» What the exercise asks
Every line from the beginning of the records below up to the one holding "structure tokens, strides" should be quoted exactly; leave out the rest.

====== Supplied information ======

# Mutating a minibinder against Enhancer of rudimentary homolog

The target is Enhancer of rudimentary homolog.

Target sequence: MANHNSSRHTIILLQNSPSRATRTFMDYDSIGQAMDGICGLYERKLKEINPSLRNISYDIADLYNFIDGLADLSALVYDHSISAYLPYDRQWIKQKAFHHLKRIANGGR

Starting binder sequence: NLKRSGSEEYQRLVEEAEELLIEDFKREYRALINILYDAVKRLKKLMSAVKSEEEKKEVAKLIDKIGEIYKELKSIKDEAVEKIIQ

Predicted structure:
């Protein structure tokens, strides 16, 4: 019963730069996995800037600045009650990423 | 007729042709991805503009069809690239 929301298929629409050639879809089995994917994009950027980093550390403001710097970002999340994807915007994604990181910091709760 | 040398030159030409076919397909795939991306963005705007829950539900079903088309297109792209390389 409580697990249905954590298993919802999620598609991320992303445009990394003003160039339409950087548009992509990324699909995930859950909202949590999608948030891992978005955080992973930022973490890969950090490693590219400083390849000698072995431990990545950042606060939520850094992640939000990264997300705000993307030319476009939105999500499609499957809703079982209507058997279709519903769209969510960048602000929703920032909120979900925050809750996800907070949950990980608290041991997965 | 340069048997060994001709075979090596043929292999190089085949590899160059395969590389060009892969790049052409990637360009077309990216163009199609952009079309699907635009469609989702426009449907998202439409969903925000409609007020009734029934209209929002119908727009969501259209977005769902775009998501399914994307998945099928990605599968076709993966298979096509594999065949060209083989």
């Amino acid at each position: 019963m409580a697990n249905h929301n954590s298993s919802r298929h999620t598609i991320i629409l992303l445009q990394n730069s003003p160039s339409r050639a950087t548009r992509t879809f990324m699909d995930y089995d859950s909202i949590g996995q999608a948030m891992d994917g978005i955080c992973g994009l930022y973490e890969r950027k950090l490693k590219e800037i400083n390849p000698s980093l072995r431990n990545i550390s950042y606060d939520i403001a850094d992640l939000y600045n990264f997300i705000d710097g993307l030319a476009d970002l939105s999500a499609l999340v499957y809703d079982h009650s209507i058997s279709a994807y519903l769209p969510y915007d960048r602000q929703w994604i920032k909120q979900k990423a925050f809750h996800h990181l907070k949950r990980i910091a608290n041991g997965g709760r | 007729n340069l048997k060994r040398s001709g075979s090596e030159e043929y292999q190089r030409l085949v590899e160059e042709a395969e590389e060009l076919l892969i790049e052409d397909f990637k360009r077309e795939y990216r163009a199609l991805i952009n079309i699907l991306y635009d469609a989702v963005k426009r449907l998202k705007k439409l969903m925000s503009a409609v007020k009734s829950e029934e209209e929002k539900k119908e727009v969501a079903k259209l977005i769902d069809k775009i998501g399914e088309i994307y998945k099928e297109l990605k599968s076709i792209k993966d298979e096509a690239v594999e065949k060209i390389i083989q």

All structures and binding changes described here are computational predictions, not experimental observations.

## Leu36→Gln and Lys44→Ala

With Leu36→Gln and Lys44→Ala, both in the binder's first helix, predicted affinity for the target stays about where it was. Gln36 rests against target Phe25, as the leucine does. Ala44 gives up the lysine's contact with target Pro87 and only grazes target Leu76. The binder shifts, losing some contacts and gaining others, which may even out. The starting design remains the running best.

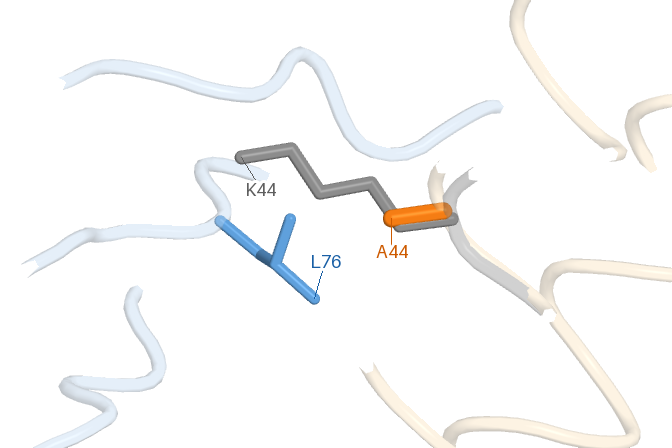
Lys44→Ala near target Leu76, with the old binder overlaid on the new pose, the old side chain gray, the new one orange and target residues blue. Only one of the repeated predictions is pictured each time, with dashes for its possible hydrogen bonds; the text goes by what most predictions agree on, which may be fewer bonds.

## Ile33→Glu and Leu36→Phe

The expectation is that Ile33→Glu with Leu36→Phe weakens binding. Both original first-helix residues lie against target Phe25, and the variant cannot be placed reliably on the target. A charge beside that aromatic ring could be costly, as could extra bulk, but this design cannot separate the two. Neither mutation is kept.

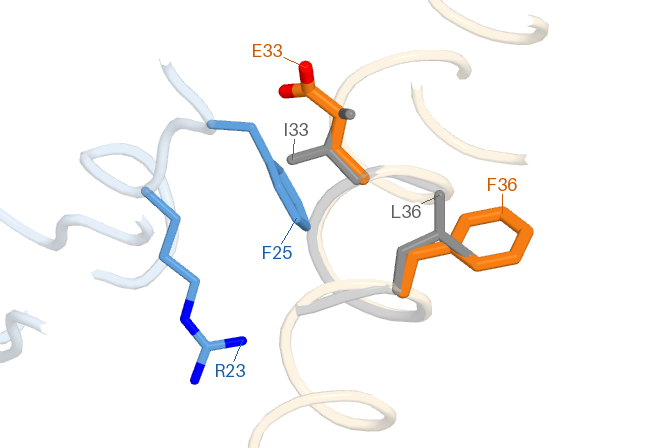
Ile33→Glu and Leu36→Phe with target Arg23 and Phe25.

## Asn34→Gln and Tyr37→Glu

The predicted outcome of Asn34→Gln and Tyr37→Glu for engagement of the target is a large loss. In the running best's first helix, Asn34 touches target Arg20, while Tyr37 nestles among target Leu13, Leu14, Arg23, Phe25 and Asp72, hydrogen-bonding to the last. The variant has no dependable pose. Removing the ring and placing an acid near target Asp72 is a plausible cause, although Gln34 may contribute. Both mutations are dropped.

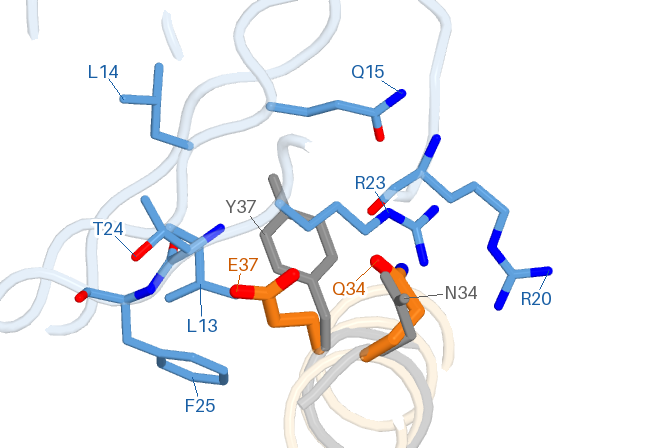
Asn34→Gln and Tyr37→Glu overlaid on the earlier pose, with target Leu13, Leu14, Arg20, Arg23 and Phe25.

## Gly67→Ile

======

» Finished exercise
# Mutating a minibinder against Enhancer of rudimentary homolog

The target is Enhancer of rudimentary homolog.

Target sequence: MANHNSSRHTIILLQNSPSRATRTFMDYDSIGQAMDGICGLYERKLKEINPSLRNISYDIADLYNFIDGLADLSALVYDHSISAYLPYDRQWIKQKAFHHLKRIANGGR

Starting binder sequence: NLKRSGSEEYQRLVEEAEELLIEDFKREYRALINILYDAVKRLKKLMSAVKSEEEKKEVAKLIDKIGEIYKELKSIKDEAVEKIIQ

Predicted structure:
């Protein structure tokens, strides 16, 4: 019963730069996995800037600045009650990423 | 007729042709991805503009069809690239 929301298929629409050639879809089995994917994009950027980093550390403001710097970002999340994807915007994604990181910091709760 | 040398030159030409076919397909795939991306963005705007829950539900079903088309297109792209390389 409580697990249905954590298993919802999620598609991320992303445009990394003003160039339409950087548009992509990324699909995930859950909202949590999608948030891992978005955080992973930022973490890969950090490693590219400083390849000698072995431990990545950042606060939520850094992640939000990264997300705000993307030319476009939105999500499609499957809703079982209507058997279709519903769209969510960048602000929703920032909120979900925050809750996800907070949950990980608290041991997965 | 340069048997060994001709075979090596043929292999190089085949590899160059395969590389060009892969790049052409990637360009077309990216163009199609952009079309699907635009469609989702426009449907998202439409969903925000409609007020009734029934209209929002119908727009969501259209977005769902775009998501399914994307998945099928990605599968076709993966298979096509594999065949060209083989």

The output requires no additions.